2. Sole Proprietorship
This is a relatively simple yet risk business type. This is not a separately incorporated entity and thus the personal assets and liabilities of the owner and business are one in the same. There is no protection of personal assets with this style of structure and the owner has unlimited liabilities. In practice this means that if the business goes into debt, creditors may seek remuneration through your personal assets. Although this seems like a straightforward option legally, it is incredibly risky and not recommended by Ottavia.
This is where two or more people establish and co-own a business, thus side stepping the limited expansion constraint faced by sole proprietorships. This type of business does not exist beyond the partners and if the partnership is broken up (by death, insolvency, incapacity, retirement etc.) then the business dissolves. Unsatisfied or discontent partners are also allowed to give notice at any point for dissolution. This style of incorporation is suited to some unique situations but is not recommended generally for those looking to establish a business.
The three types of partnership in Singapore are:
- General Partnership: this is where partners are liable for the debts and liabilities of the business and each partner can be held responsible for the actions of another partner. These two factors make it a somewhat undesirable form of partnership.
- Limited Partnership: this structure consists of a limited partner alongside a general partner. The liabilities of the limited partners are restricted to their capital or property investment. Limited partners are however unable to participate in the management of the business.

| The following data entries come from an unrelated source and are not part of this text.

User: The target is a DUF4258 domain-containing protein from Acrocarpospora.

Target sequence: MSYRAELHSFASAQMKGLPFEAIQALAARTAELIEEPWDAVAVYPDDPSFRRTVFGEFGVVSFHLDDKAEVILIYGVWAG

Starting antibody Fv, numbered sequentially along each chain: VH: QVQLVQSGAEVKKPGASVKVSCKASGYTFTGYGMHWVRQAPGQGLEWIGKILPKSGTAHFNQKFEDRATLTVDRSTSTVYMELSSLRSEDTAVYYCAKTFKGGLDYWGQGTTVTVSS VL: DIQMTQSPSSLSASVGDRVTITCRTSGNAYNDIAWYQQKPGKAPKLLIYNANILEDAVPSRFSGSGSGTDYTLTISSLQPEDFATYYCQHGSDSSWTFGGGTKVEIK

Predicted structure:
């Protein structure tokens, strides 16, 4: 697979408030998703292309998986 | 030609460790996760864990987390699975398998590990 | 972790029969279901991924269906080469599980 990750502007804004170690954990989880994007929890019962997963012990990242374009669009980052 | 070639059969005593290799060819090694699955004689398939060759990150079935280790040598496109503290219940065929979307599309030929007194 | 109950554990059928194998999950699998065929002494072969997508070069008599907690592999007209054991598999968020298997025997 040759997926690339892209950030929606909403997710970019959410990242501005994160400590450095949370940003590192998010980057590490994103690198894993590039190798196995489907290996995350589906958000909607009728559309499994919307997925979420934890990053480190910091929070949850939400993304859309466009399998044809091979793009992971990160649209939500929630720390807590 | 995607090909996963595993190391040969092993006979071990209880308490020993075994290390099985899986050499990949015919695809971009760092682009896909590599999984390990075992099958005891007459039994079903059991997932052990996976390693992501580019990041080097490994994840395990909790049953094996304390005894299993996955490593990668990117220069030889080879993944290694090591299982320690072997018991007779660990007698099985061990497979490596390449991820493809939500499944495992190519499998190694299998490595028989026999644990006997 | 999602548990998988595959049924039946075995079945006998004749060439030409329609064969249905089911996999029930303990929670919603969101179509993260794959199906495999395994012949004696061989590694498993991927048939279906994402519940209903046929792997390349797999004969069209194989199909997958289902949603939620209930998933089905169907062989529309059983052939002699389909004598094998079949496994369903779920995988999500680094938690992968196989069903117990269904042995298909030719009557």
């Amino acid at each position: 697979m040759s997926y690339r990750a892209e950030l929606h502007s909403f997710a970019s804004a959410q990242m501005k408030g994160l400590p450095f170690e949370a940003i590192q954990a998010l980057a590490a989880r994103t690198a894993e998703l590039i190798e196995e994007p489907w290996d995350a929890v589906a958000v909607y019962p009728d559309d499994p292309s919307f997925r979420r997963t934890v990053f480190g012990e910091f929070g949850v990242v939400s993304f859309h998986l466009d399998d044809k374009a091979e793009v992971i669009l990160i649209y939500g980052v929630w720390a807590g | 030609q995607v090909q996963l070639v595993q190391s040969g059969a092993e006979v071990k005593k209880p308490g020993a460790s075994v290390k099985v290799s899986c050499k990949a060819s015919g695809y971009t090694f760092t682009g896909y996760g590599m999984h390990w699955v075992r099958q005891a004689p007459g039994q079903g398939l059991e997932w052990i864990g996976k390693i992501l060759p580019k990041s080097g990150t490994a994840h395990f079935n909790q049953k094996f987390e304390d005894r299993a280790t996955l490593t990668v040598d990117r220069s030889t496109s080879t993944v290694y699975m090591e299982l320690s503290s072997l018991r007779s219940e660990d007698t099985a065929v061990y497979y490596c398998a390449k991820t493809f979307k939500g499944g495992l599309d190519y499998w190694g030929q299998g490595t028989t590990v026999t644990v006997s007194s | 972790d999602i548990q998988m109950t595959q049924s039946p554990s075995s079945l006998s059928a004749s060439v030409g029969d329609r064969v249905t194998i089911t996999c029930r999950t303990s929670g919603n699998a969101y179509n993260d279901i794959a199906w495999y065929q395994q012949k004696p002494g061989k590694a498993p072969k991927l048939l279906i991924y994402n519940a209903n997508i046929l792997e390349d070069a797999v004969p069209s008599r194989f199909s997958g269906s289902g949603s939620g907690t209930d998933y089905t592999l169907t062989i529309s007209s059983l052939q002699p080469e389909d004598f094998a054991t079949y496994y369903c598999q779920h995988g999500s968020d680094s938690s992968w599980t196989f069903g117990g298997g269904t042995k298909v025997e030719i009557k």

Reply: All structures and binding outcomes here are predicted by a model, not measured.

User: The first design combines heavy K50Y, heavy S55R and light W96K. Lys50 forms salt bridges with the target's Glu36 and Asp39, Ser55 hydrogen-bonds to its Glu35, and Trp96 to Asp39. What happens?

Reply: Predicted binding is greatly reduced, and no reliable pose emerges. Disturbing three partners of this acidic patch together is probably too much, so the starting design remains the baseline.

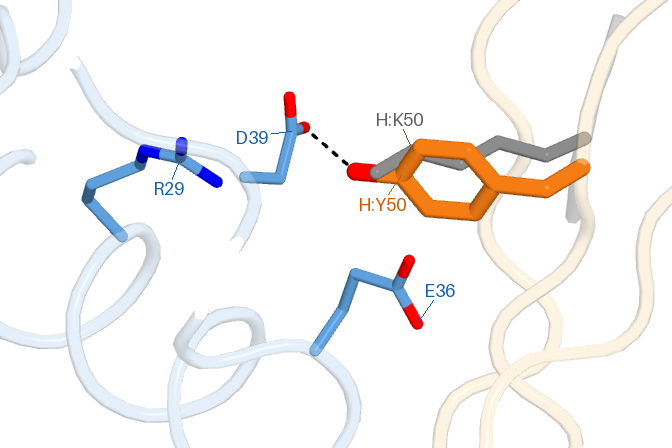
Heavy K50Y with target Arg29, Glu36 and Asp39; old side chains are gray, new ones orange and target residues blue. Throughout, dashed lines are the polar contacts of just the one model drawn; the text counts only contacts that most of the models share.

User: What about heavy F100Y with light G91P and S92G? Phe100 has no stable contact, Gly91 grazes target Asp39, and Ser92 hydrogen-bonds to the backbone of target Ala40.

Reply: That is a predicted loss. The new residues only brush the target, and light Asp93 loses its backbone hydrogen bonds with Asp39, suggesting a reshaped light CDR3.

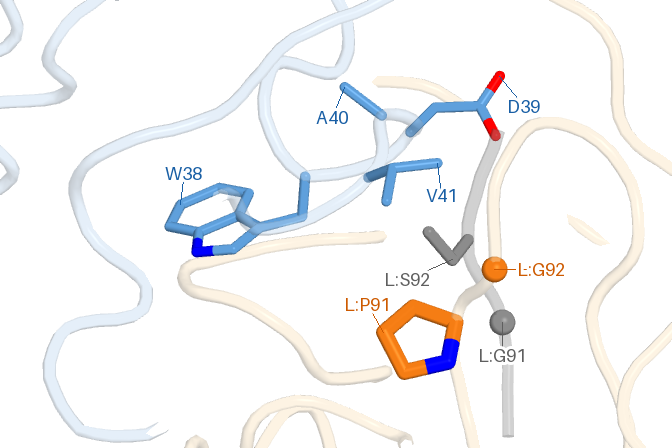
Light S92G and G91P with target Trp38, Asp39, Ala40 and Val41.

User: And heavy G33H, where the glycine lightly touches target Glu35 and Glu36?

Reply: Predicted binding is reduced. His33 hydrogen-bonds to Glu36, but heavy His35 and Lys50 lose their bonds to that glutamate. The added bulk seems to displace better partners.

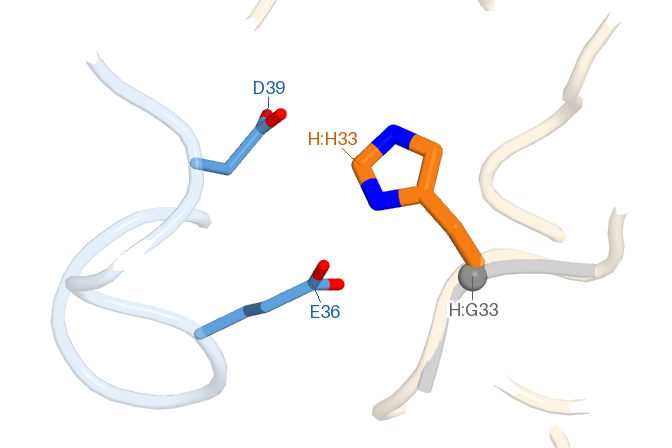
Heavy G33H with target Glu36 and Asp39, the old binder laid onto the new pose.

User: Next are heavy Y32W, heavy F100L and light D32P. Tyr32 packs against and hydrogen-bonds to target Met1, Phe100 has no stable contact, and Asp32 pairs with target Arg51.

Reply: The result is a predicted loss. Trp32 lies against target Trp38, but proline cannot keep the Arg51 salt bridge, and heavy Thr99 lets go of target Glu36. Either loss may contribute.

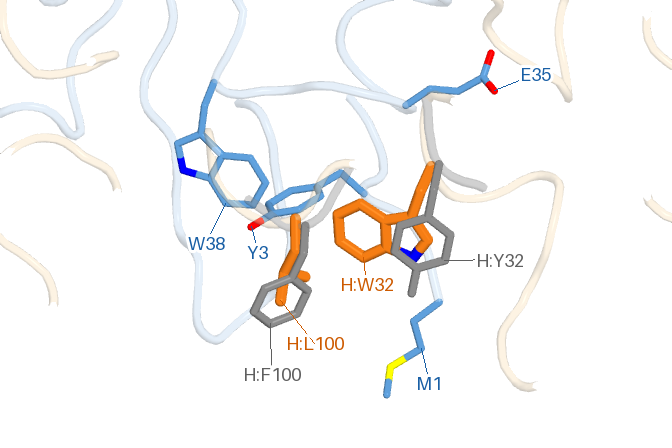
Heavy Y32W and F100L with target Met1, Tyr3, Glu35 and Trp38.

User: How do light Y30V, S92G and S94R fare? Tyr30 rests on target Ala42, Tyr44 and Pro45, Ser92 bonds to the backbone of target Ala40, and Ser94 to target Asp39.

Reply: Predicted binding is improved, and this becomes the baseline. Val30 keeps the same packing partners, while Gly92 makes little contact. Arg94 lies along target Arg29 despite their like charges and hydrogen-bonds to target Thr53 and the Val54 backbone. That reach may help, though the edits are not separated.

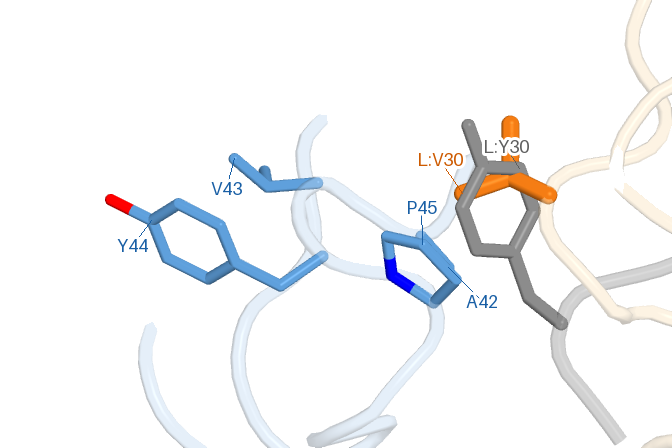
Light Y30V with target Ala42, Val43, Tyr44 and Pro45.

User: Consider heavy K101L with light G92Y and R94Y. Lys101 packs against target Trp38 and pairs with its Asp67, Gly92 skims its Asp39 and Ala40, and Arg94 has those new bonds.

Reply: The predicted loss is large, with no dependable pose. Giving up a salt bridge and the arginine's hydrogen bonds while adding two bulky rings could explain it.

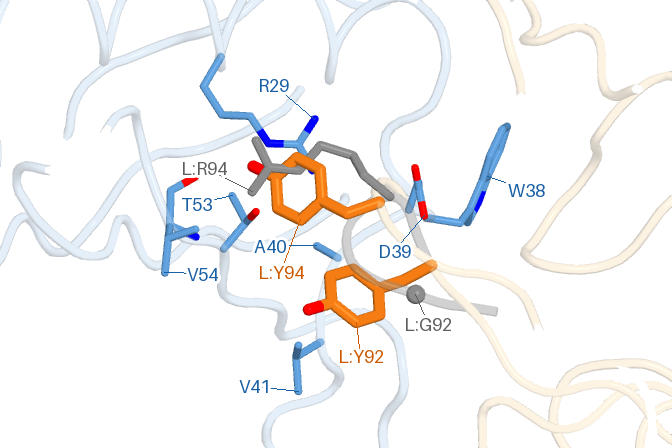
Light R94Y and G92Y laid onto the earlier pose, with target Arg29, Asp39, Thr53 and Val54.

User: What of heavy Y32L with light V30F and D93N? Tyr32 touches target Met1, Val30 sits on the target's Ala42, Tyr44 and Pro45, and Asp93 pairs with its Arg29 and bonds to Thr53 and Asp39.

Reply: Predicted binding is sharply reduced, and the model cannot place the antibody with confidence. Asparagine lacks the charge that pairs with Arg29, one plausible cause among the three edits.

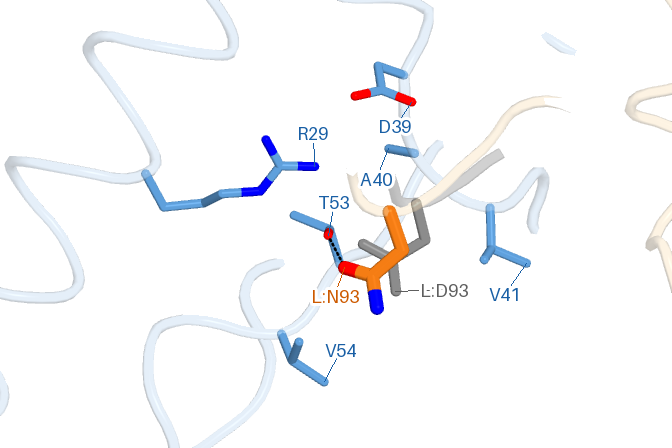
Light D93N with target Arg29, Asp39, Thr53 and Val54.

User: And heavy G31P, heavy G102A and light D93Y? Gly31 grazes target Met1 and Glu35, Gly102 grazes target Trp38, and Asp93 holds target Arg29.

- Limited Liability Partnership: with a mixture of company and partnership features, this is the most advanced partnership option. This structure provides the flexibility of a traditional partnership with the many advantages of incorporating a corporate body like a private limited company. This style of partnership is intended to be used for professions such as accounting, law, and architecture where professionals in a common field want to build a joint practice. This structure requires owners to enter into a detailed agreement about the appointing of profits and management. A lawyer is generally required to draw up these agreements. Partners in this structure of business are responsible for cultivating their own client base in the shared area of practice.
Registration Options for Foreign Companies
There are three different options for foreign companies seeking to establish a business in Singapore. These include:
- Subsidiary company: a private limited company incorporated in Singapore with the parent company as shareholder. This is the preferred choice for small to medium sized businesses.
- Branch office: this is an extension of the parent company and as such, the liabilities of the branch office extend to the parent company.
- Representative office: This is a temporary solution for those looking to conduct market research or investigate the viability of incorporating in Singapore. This is not recognised as a legal entity and cannot carry out any business.
Choosing the right entity to suit your needs
Your situation and the plans you have for your business all have a bearing on the type of business structure that is best suited to your needs. However, some general guidelines apply:
- Local residents seeking to register a small business by themselves in a product or service area which does not generally carry liability issues are often best off registering as a Sole Proprietorship. However, it is important to recognise that almost every area of business is open to liability claims and if you do end up being faced with liability, those making the claim are able to seek remuneration from your personal assets.
- Those businesses whose services involve a profession with one or more additional partners in the same area would be suited to LLP registration.
- In almost all other cases, incorporating a private limited company is likely to be the best choice. Although this structure comes with more complex compliance requirements, it is the safest structure for many businesses.